Extracted data entries
____
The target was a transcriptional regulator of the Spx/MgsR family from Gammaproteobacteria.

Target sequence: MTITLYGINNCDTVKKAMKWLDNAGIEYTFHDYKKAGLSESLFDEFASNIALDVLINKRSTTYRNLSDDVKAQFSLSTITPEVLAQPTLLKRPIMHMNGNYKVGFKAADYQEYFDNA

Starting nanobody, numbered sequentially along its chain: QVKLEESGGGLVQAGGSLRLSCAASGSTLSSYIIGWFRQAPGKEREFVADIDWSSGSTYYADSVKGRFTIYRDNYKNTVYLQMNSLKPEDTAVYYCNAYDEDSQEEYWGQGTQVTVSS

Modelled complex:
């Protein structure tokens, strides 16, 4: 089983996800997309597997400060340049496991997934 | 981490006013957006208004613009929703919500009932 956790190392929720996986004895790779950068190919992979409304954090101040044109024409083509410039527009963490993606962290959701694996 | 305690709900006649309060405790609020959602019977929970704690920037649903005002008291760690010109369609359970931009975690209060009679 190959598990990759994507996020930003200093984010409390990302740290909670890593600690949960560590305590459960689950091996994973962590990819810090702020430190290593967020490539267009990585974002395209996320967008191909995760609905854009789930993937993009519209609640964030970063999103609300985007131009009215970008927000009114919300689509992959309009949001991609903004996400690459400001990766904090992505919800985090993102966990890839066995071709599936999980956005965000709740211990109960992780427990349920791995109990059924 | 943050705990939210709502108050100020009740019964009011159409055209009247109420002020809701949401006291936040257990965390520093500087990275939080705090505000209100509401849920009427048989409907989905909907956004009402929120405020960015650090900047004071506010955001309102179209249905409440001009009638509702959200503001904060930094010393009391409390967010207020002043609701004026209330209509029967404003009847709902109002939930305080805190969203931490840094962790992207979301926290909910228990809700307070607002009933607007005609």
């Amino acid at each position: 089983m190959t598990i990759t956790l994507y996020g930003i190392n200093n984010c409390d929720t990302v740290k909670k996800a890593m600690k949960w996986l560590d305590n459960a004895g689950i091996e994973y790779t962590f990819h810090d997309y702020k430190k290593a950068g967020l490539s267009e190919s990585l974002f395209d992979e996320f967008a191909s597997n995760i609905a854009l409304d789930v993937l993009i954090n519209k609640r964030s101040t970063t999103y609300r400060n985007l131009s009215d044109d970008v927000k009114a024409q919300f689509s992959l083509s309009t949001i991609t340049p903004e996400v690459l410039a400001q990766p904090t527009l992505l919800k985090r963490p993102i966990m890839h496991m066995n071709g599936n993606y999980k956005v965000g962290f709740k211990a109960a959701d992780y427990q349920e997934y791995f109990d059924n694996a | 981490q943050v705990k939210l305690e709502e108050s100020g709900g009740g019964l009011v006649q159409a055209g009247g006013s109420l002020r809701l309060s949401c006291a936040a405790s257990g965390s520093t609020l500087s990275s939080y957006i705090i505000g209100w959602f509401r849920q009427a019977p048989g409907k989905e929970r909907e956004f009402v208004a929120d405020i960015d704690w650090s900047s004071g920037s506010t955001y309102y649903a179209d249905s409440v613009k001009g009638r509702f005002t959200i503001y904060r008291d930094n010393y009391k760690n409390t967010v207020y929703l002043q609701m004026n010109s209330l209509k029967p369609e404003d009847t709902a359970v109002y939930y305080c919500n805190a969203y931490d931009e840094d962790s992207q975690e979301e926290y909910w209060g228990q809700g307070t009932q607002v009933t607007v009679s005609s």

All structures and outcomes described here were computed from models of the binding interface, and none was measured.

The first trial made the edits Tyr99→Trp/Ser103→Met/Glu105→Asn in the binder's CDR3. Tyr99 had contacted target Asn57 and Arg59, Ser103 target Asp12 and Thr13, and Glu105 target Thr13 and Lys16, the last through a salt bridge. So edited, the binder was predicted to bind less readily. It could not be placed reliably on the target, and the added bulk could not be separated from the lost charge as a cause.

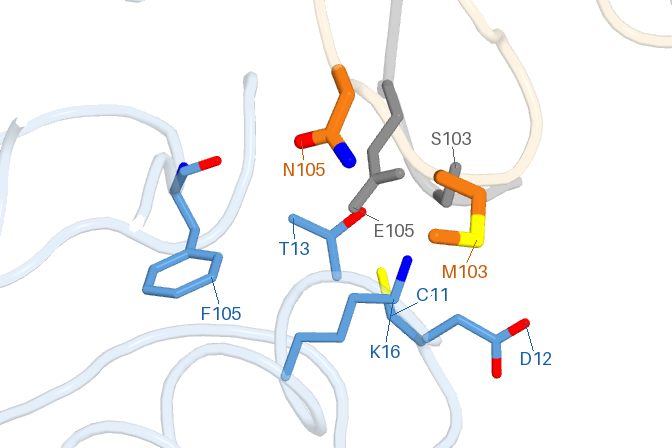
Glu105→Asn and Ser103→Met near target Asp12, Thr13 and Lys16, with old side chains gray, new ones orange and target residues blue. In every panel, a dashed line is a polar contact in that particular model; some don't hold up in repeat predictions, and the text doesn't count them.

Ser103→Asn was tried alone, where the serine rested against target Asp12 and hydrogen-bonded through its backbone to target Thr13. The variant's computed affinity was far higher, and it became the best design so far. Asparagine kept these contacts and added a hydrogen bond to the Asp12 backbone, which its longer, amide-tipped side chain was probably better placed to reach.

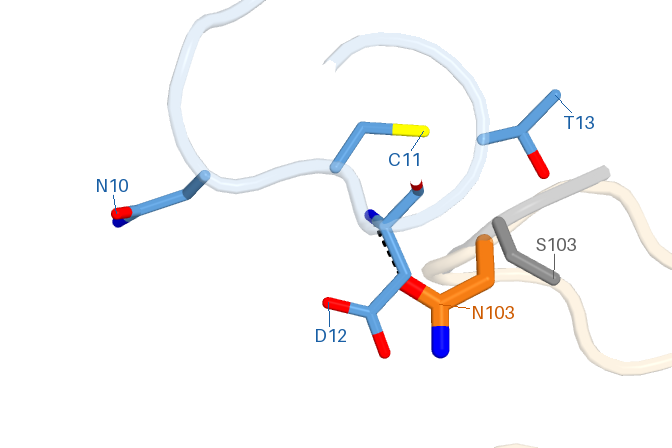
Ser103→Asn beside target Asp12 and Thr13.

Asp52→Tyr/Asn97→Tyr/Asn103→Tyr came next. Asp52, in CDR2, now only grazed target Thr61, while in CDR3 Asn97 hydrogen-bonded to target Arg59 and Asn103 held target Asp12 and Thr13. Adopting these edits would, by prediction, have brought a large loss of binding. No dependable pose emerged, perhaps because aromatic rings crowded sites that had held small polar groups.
____
### About this task
Once the line with "Glu105→Asn and Ser103→Met" has been found above, output that line and every later line exactly, stopping after the line with "Ser103→Asn beside target Asp12 and Thr13.", and omit the pictures.

### Exercise answer
Glu105→Asn and Ser103→Met near target Asp12, Thr13 and Lys16, with old side chains gray, new ones orange and target residues blue. In every panel, a dashed line is a polar contact in that particular model; some don't hold up in repeat predictions, and the text doesn't count them.

Ser103→Asn was tried alone, where the serine rested against target Asp12 and hydrogen-bonded through its backbone to target Thr13. The variant's computed affinity was far higher, and it became the best design so far. Asparagine kept these contacts and added a hydrogen bond to the Asp12 backbone, which its longer, amide-tipped side chain was probably better placed to reach.

Ser103→Asn beside target Asp12 and Thr13.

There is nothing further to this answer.